Od ponad miesiąca osoby niepełnosprawne i ich opiekunowie koczują na sejmowym korytarzu. Protestujący domagają się przyznania pełnoletnim niepełnosprawnym dodatku rehabilitacyjnego w wysokości 500 złotych miesięcznie, wypłacanego w gotówce.
Inny ich postulat podniesienia renty do poziomu renty minimalnej został spełniony. Po wdrożeniu niedawno przyjętej ustawy będą dostawać 850 zł na rękę.
Teraz do zakończenia protestu wezwało Porozumienie Organizacji Kombatanckich i Niepodległościowych w Krakowie.

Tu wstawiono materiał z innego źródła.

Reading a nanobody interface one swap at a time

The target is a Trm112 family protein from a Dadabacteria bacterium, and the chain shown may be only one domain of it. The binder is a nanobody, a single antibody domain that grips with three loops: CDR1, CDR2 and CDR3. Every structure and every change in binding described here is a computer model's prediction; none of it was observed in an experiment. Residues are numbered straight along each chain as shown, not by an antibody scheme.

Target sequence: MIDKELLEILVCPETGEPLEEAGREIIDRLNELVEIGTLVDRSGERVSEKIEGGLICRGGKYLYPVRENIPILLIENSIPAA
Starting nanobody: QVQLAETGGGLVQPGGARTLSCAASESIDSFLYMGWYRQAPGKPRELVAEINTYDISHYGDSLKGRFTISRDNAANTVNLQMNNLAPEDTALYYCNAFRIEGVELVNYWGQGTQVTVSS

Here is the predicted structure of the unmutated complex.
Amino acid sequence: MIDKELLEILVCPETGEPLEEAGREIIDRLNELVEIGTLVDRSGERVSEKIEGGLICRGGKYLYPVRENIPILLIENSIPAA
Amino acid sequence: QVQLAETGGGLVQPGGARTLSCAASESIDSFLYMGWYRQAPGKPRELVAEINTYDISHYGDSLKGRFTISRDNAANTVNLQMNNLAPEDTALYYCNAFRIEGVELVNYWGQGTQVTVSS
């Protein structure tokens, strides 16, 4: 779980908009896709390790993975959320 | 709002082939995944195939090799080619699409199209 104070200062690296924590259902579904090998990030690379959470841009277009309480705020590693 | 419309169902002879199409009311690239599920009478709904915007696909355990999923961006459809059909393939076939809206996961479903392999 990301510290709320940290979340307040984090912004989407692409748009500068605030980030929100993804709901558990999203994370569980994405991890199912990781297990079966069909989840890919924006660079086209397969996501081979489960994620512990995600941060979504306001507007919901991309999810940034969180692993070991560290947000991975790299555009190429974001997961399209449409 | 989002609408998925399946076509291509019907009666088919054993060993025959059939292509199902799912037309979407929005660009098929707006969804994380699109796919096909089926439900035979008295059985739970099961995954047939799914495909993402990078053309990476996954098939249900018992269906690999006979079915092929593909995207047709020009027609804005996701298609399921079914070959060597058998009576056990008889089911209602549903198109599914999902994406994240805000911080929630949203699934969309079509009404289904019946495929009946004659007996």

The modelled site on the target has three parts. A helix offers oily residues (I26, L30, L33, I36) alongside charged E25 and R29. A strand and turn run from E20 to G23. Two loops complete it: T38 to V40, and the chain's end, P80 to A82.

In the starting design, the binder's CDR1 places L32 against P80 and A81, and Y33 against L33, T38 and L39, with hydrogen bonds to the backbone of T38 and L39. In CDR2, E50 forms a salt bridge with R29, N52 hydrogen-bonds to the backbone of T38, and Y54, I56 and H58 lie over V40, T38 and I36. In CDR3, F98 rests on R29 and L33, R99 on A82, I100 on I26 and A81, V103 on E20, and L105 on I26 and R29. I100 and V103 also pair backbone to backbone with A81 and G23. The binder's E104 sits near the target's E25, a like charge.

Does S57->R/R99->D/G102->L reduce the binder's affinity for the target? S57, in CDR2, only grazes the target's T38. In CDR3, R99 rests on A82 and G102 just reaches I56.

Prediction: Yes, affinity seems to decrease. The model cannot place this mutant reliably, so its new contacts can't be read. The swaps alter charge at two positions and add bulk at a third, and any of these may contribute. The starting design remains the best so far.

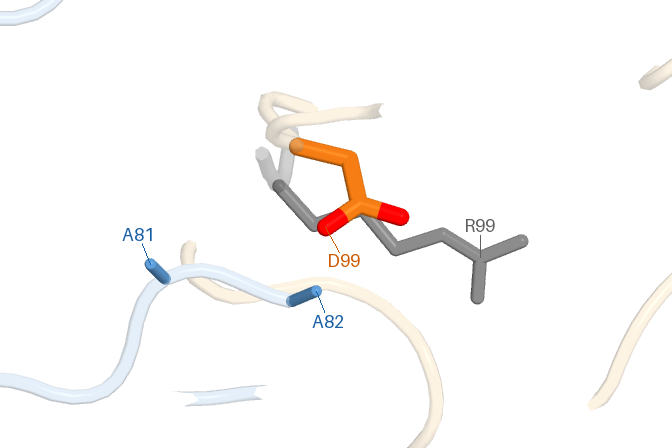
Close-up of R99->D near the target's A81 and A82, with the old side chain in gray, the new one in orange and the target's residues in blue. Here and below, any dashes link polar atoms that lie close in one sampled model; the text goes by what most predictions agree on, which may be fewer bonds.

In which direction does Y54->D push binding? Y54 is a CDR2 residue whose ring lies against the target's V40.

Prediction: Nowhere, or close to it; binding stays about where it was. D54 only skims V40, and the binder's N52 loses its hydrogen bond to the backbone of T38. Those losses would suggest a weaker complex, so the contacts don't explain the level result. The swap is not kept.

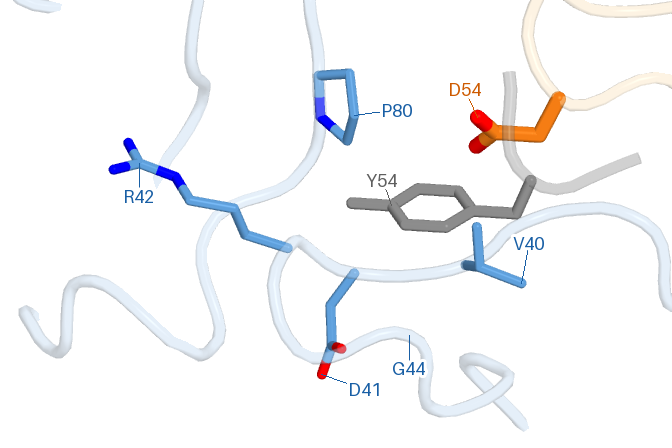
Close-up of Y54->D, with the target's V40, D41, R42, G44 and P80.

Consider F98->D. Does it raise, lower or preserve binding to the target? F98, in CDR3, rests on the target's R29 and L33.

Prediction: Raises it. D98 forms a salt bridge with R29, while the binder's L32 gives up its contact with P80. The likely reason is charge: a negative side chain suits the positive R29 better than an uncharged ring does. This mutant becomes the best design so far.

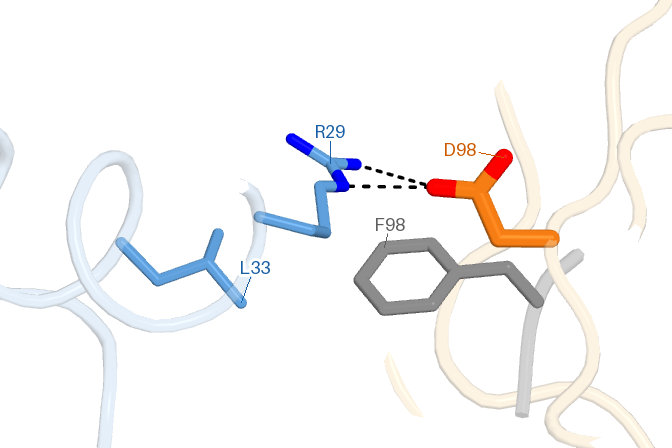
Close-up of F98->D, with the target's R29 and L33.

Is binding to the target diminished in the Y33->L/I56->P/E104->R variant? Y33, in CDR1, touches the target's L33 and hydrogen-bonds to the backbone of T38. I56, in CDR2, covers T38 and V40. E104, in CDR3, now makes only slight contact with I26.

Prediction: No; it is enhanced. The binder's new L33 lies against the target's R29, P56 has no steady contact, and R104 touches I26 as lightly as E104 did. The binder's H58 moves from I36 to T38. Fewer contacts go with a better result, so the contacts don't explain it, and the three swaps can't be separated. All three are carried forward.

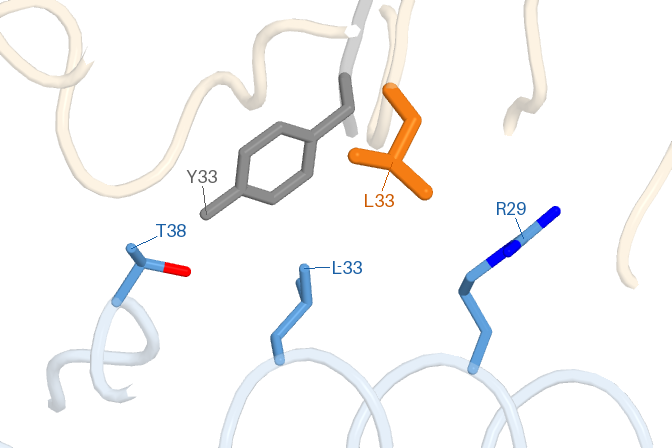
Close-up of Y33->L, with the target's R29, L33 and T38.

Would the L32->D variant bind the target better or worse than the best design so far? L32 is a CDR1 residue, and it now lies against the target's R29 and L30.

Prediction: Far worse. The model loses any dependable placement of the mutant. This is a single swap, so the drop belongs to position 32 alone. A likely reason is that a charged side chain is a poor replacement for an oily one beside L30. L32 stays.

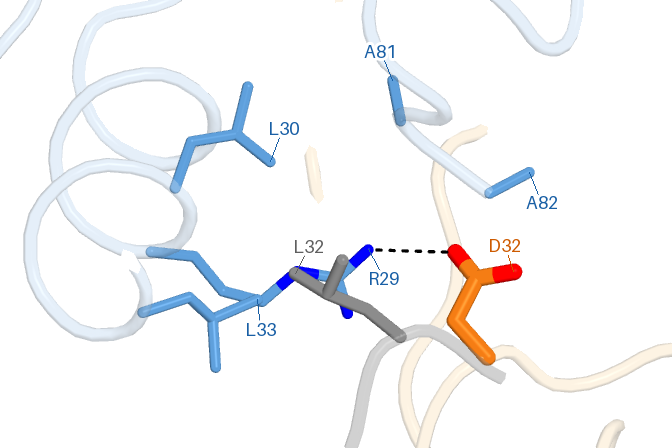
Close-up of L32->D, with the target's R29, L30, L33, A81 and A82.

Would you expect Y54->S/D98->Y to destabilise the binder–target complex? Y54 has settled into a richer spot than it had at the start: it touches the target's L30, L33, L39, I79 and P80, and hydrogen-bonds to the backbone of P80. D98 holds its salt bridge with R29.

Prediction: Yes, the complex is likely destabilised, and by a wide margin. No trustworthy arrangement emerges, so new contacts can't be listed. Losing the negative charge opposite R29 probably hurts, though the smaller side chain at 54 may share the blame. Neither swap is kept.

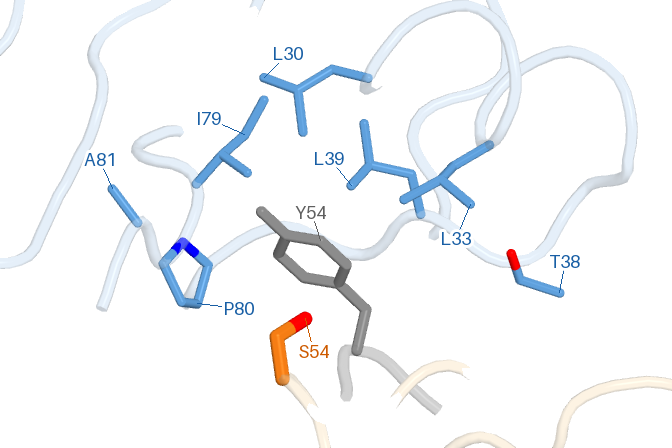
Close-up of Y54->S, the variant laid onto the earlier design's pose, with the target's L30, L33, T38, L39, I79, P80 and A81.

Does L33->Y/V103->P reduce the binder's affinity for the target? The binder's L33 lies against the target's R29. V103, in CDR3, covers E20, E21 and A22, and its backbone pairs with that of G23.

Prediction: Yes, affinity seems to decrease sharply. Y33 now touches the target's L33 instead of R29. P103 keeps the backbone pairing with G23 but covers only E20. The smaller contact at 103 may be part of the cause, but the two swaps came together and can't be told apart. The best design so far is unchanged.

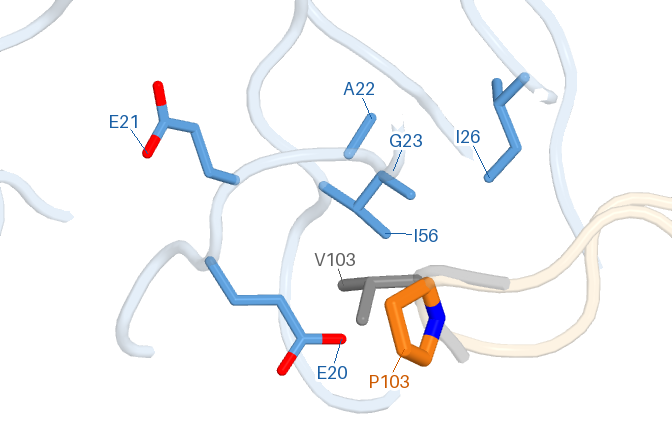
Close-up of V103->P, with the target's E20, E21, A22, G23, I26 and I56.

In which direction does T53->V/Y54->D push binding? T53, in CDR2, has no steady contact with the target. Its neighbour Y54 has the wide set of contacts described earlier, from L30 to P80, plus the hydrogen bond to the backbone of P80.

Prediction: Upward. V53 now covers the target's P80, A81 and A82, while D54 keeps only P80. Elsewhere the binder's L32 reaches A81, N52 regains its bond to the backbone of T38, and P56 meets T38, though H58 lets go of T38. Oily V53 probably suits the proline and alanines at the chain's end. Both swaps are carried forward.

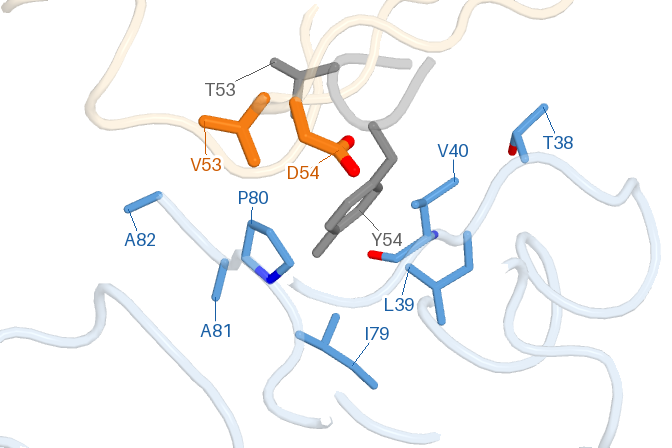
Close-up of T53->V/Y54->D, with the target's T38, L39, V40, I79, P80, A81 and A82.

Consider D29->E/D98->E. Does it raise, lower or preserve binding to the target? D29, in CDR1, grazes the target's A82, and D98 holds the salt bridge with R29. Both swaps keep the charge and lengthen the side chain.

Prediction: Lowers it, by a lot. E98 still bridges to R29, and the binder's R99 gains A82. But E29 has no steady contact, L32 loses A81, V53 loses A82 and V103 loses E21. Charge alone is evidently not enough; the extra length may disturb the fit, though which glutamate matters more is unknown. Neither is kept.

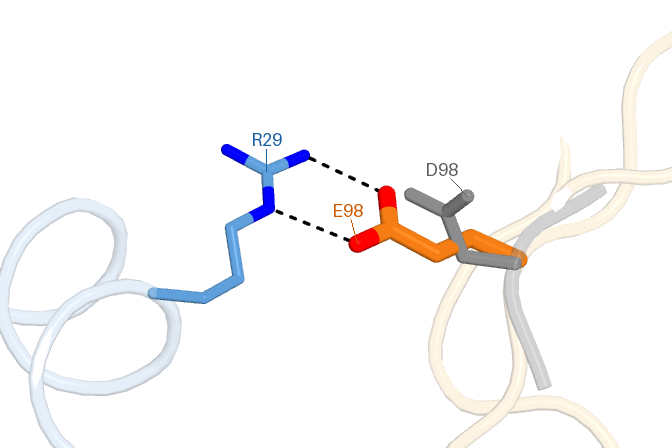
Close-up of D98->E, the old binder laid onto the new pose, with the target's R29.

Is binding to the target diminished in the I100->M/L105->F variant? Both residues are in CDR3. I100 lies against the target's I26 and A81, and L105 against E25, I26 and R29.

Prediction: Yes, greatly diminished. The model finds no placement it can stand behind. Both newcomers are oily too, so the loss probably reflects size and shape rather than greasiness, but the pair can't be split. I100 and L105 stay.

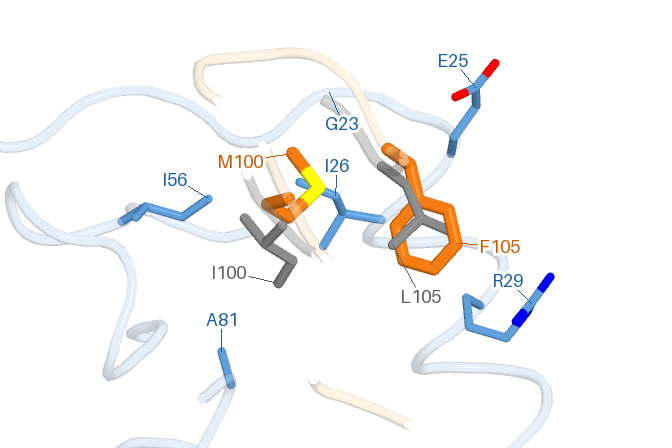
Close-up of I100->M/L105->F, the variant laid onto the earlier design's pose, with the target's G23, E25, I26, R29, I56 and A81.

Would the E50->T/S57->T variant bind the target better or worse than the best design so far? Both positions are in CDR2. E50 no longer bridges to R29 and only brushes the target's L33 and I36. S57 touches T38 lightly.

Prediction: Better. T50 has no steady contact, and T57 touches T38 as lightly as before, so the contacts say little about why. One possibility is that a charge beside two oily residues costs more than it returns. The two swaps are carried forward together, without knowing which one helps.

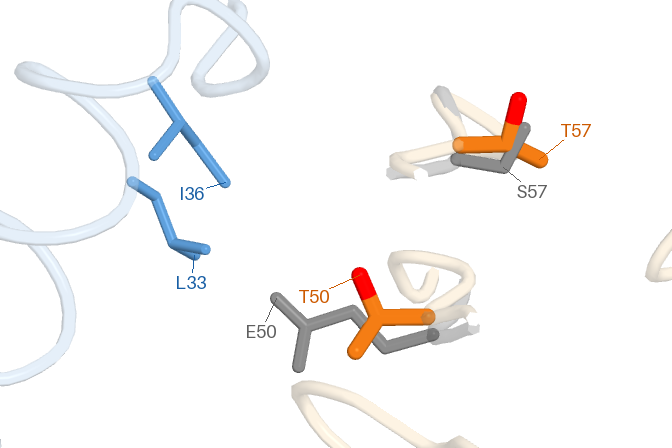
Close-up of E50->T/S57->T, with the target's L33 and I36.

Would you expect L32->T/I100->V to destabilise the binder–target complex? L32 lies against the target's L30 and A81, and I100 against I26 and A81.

- W trosce o dobro Państwa Polskiego oraz o los protestujących osób niepełnosprawnych i ich opiekunów wzywamy do zakończenia protestu w budynku Sejmu. Długotrwała okupacja na pewno nie przysparza sympatii protestującym, którzy okazują zdecydowaną wrogość wobec obecnego rządu. Protest w sprawie poprawy warunków bytowych dla niepełnosprawnych staje się coraz bardziej polityczny mimo zaprzeczeń jego liderów – uważa Porozumienie.